NGC 6528

Globular Cluster NGC 6528, class V, in Sagittarius

[NGC 6528 with NGC 6522, AAT 93a]

Distance from Sun:
25.8 kly
Distance from Galactic Center:
2.0 kly
Apparent Diameter:
16.6 arc min
9.60 mag vis
Radial Velocity:
+206.6 +/- 1.4 km/s
Abs. Mag:
-6.57 Mag vis
Discovered by William Herschel on June 24, 1784.

On the occasion of its discovery, William Herschel cataloged this globular cluster as H 2.200, indicating that he took it for a "Faint Nebula." His son, John Herschel, listed it as h 3723 in his "Cape of Good Hope" catalog, and included it in his General Catalogue as GC 4364.

NGC 6528 is the fainter of the two globulars shown in our image, i.e. that on the left hand side.

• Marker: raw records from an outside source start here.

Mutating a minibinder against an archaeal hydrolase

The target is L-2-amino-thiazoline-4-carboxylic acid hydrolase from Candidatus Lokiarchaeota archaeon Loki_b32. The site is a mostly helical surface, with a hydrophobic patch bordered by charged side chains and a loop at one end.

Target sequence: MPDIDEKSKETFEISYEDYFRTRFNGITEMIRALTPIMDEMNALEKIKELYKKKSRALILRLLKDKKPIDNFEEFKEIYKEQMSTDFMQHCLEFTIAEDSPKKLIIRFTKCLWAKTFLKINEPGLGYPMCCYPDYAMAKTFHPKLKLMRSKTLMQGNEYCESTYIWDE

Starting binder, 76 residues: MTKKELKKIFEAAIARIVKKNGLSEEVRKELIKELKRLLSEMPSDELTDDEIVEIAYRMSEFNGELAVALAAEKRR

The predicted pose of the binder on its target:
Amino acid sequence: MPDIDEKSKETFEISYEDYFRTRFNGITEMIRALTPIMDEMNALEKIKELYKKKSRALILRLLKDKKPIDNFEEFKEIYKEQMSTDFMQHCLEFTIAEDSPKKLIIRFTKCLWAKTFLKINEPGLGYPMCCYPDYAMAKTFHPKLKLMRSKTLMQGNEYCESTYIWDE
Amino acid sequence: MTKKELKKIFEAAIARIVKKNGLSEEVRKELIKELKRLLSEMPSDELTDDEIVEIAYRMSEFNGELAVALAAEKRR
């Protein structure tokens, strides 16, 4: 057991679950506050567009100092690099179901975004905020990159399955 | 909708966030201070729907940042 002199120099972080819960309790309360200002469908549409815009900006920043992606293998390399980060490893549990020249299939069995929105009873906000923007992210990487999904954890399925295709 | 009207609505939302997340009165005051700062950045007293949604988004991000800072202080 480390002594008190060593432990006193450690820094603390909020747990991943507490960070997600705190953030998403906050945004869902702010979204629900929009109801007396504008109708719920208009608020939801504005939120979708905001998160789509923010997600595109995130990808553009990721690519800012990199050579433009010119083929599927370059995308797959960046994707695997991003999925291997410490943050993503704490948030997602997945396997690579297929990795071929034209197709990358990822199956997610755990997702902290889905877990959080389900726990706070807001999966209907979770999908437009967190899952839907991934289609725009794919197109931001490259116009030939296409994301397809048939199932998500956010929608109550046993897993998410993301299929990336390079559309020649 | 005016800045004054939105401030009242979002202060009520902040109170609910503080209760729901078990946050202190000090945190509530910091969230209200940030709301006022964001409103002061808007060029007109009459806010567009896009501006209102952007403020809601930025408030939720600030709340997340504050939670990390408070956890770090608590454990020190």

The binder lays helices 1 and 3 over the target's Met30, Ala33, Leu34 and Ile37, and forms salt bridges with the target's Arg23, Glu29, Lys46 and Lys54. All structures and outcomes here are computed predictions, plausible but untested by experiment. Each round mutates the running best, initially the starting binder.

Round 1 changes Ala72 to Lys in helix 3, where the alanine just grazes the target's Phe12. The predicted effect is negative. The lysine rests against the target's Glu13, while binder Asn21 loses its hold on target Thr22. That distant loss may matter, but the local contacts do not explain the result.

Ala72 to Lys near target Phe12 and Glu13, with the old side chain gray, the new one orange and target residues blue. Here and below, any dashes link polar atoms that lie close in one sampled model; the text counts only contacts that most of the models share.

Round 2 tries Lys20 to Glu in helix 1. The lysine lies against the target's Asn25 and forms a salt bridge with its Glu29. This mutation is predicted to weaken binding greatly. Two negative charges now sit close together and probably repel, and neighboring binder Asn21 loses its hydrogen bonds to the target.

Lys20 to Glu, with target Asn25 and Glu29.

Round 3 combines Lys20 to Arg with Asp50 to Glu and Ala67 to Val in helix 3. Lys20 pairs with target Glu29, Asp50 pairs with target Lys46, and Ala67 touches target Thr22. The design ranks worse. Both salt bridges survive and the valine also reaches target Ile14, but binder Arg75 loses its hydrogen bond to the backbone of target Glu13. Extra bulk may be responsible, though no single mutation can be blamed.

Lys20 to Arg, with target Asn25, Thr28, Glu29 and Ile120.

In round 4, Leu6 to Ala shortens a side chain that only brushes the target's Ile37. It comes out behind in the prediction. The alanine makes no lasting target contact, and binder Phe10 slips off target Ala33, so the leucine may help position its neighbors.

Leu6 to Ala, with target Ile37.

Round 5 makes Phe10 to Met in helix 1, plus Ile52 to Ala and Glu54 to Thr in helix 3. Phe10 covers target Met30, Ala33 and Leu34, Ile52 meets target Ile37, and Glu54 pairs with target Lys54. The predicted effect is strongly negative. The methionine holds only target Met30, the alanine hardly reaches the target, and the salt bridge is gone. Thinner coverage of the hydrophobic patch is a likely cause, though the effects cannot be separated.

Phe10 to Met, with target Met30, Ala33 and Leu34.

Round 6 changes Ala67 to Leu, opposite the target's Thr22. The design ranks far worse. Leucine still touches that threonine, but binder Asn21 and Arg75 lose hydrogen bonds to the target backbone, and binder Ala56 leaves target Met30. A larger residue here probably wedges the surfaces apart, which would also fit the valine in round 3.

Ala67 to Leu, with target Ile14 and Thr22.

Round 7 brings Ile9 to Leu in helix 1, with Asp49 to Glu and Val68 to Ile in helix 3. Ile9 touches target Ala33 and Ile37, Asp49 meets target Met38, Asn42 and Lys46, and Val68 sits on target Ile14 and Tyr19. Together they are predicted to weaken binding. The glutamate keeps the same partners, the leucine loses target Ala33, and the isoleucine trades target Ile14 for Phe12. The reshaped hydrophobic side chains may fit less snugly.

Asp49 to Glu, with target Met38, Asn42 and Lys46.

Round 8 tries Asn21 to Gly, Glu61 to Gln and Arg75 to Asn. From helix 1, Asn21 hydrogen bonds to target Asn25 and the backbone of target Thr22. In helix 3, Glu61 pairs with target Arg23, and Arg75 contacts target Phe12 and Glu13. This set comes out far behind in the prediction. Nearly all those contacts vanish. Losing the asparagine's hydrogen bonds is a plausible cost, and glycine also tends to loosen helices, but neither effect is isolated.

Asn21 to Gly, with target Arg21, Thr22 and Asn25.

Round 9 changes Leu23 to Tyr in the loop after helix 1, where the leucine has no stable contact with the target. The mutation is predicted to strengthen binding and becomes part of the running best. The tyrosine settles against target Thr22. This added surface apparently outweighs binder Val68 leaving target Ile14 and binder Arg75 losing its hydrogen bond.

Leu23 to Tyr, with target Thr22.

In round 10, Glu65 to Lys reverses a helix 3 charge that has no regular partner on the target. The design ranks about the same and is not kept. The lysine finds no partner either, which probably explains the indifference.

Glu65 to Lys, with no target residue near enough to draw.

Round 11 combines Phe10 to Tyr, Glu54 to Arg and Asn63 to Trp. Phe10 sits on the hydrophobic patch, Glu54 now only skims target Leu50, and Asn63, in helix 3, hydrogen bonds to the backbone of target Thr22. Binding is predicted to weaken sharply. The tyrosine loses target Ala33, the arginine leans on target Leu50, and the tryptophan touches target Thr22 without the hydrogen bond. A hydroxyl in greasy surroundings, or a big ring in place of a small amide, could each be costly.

The other globular is NGC 6522. Note the dark nebulae just left (east, following) of NGC 6528. Also visible are innumerable stars of the Milky Way, which are visible through a hole or window in the absorbing interstellar matter, which usually blocks such a deep view in that direction close to the Galactic plane and center. This paritular hole is called "Baade's Window."

The image in this page was obtained by David Malin of the Australian Astronomical Observatory, with the 3.9-meter Anglo-Australian Telescope. It is a three-color composite of exposures on photographic plates with different emulsions and filters.